Корчившийся на колу увидел эту звезду, он протянул руки к вагону. И… содрогаюсь до сих пор, как вспомню. Вдруг сильным, нечеловеческим голосом, будто не рвало ему внутренности, стал говорить. Это была его агитационная речь. Он успел сказать:
— Да здравствует рабоче-крестьянская республика! Вы все поймете, вы будете с нами. В вагоне приготовлена для вас ли-тера-тура. Берите себе вагон!
Слово «вагон» резнуло, как нож, так напряженно вышло оно из горла. Действие было нечеловеческое, потрясающее. Солдаты буквально оцепенели, многие попятились от него. Офицер с проклятием выстрелил в лицо тому, кто агитировал с кола. Он был вне себя, когда заорал, чтоб жгли вагон.
Тут-то я и увидел самое необычайное во всей моей жизни. Да, милые вы мои, солдаты ринулись к вагону, набились в него и — пусть я провалюсь, если вру, — делая вид, что разрушают вагон, совали себе, кто во что успел, нашу литературу.
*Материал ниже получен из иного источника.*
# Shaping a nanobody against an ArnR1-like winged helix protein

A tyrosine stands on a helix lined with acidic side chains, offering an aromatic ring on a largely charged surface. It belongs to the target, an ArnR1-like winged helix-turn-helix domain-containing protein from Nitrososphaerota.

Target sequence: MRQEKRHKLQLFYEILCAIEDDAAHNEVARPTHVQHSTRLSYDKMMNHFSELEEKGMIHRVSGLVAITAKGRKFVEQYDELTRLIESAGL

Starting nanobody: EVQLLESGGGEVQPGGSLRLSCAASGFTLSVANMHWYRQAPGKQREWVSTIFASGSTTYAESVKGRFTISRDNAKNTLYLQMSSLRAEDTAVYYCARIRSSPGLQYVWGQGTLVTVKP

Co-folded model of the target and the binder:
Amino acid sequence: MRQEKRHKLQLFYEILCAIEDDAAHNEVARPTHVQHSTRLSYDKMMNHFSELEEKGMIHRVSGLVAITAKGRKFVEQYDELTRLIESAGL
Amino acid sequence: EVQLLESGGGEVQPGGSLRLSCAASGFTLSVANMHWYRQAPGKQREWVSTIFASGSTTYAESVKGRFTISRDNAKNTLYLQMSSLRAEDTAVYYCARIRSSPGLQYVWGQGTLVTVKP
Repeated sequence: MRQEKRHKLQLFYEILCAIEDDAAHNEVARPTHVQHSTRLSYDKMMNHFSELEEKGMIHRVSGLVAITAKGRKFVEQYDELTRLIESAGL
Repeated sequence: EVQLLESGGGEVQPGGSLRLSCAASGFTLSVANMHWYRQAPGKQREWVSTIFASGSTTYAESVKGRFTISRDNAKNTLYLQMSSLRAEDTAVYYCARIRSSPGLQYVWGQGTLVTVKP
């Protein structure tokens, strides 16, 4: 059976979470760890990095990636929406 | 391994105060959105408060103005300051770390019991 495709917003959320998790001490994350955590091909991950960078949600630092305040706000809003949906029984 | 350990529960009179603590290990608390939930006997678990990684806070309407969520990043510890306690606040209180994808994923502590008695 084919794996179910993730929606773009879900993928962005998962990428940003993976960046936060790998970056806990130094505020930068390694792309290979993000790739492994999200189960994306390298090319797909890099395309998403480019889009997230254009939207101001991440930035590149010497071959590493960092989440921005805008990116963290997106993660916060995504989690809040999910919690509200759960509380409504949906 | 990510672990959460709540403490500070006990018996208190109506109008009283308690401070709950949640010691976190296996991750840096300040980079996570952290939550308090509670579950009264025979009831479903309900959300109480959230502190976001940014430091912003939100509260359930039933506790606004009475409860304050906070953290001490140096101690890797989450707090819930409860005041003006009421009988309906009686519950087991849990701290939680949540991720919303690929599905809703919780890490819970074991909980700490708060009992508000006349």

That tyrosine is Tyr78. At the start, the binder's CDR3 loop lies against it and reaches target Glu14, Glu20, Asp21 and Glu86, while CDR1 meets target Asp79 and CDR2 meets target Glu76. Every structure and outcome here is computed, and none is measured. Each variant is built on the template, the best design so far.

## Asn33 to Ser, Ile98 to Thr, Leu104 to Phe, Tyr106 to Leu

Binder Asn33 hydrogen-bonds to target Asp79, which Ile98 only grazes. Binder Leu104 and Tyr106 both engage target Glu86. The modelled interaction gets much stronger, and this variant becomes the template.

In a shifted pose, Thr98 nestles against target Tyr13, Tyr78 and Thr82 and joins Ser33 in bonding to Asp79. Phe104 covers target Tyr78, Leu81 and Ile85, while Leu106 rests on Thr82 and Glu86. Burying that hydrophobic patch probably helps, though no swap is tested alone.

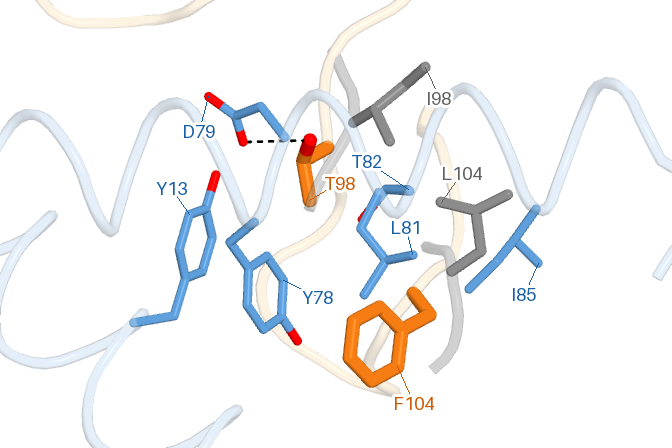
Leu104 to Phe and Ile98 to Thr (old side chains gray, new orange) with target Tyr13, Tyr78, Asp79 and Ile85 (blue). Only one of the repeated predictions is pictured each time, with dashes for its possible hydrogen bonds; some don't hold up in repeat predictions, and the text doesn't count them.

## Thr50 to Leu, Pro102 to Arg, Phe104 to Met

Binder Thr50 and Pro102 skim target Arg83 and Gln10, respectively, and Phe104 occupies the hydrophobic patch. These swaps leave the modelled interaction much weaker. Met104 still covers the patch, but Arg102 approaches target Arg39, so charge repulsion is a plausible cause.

Один за голенища, другой за пазуху, третий в рукав, под шапку. Я видел в окошко их лихорадочные движения — это казалось полусознательным, сомнамбулическим. Должен сказать вам, что и я сохранил на память, подобрав тихонько, обгорелую щепку от нашего вагона и сохраню ее до самой своей смерти.
Шесть месяцев после этого весь юг был окончательно очищен от белых. Я встретился случайно с одним из тогдашних наших мохначей, — он был уже красноармейцем.
— Почитай, целиком перешли мы в Красную, — сказал он мне между прочим. — С того дня и задумались.
Вот что я считаю образцовой агитацией. Живите тысячу лет и еще тысячу, а большего не придумаете. Сильнее, чем жертва, на земле нет ничего.
Кажись, станция. Пойду возьму свежего кипяточку.
Рассказчик встал, взял большой медный чайник и двинулся к выходу. Спящий в углу пассажир-коммунист внезапно открыл глаза, вскочил и, взяв фуражку, вышел за ним. На лесенке он слегка ударил его по плечу. Рассказчик живо обернулся и, казалось, ничуть не удивился.
— Вот что, товарищ, — сказал пассажир, — рассказ хорош, хотя и есть некоторая скрытая тенденция… Вы меня понимаете, насчет жертвы. Только одно плохо: постепенно сбились с тона. Вели вначале соответственно аудитории, а потом вдруг перешли на высокий стиль и засерьезничали, словно для более тонкого слушателя рассказываете. Эта неровность — единственный недостаток.
— Разве вы не догадались, что это — для вас? — усмехнувшись, ответил рассказчик. — Я заметил, что вы не спите. И тенденция, может быть, вам не повредит.
И прежде чем тот успел опомниться, он взмахнул чайником и исчез в толпе.
1923Впервые в журн. «Красная нива», 1923, № 38. Неоднократно переиздавался в сб. автора, вышел отдельным изданием в изд-ве «Молодая гвардия», 1931 и 1932.
По мотивам рассказа В. Шкловским был написан киносценарий «Агитфургон» (см. журн. «Советский экран», 1929, № 7, 8). Тогда же, в 1929 г., по этому сценарию был выпущен фильм, получивший название «Последний аттракцион» (режиссеры И. Нравов и О. Преображенская). Критика определяла новый фильм как «приключенческий лубок» (Вечерняя Москва, 1929, 12 сентября). Отмечалось, что фильм о гражданской войне оказался «построенным на свежем, несвойственном этой теме материале с помощью приемов, не совпадающих с обычной манерой изображать гражданскую войну» (Кино, московская еженедельная газета, 1929, 17 сентября). Судьба бродячего цирка, превратившегося в агитколлектив под руководством боевого комиссара (его играл арт. Быков), осветила важную тему: «В эпоху больших событий даже люди „революции посторонние“ не могут оставаться безучастными наблюдателями жизни. Поток событий вовлекает их в свое русло, и захваченные им неминуемо становятся по ту или иную сторону баррикад» (ленинградская газета «Кино», 1929, 13 августа).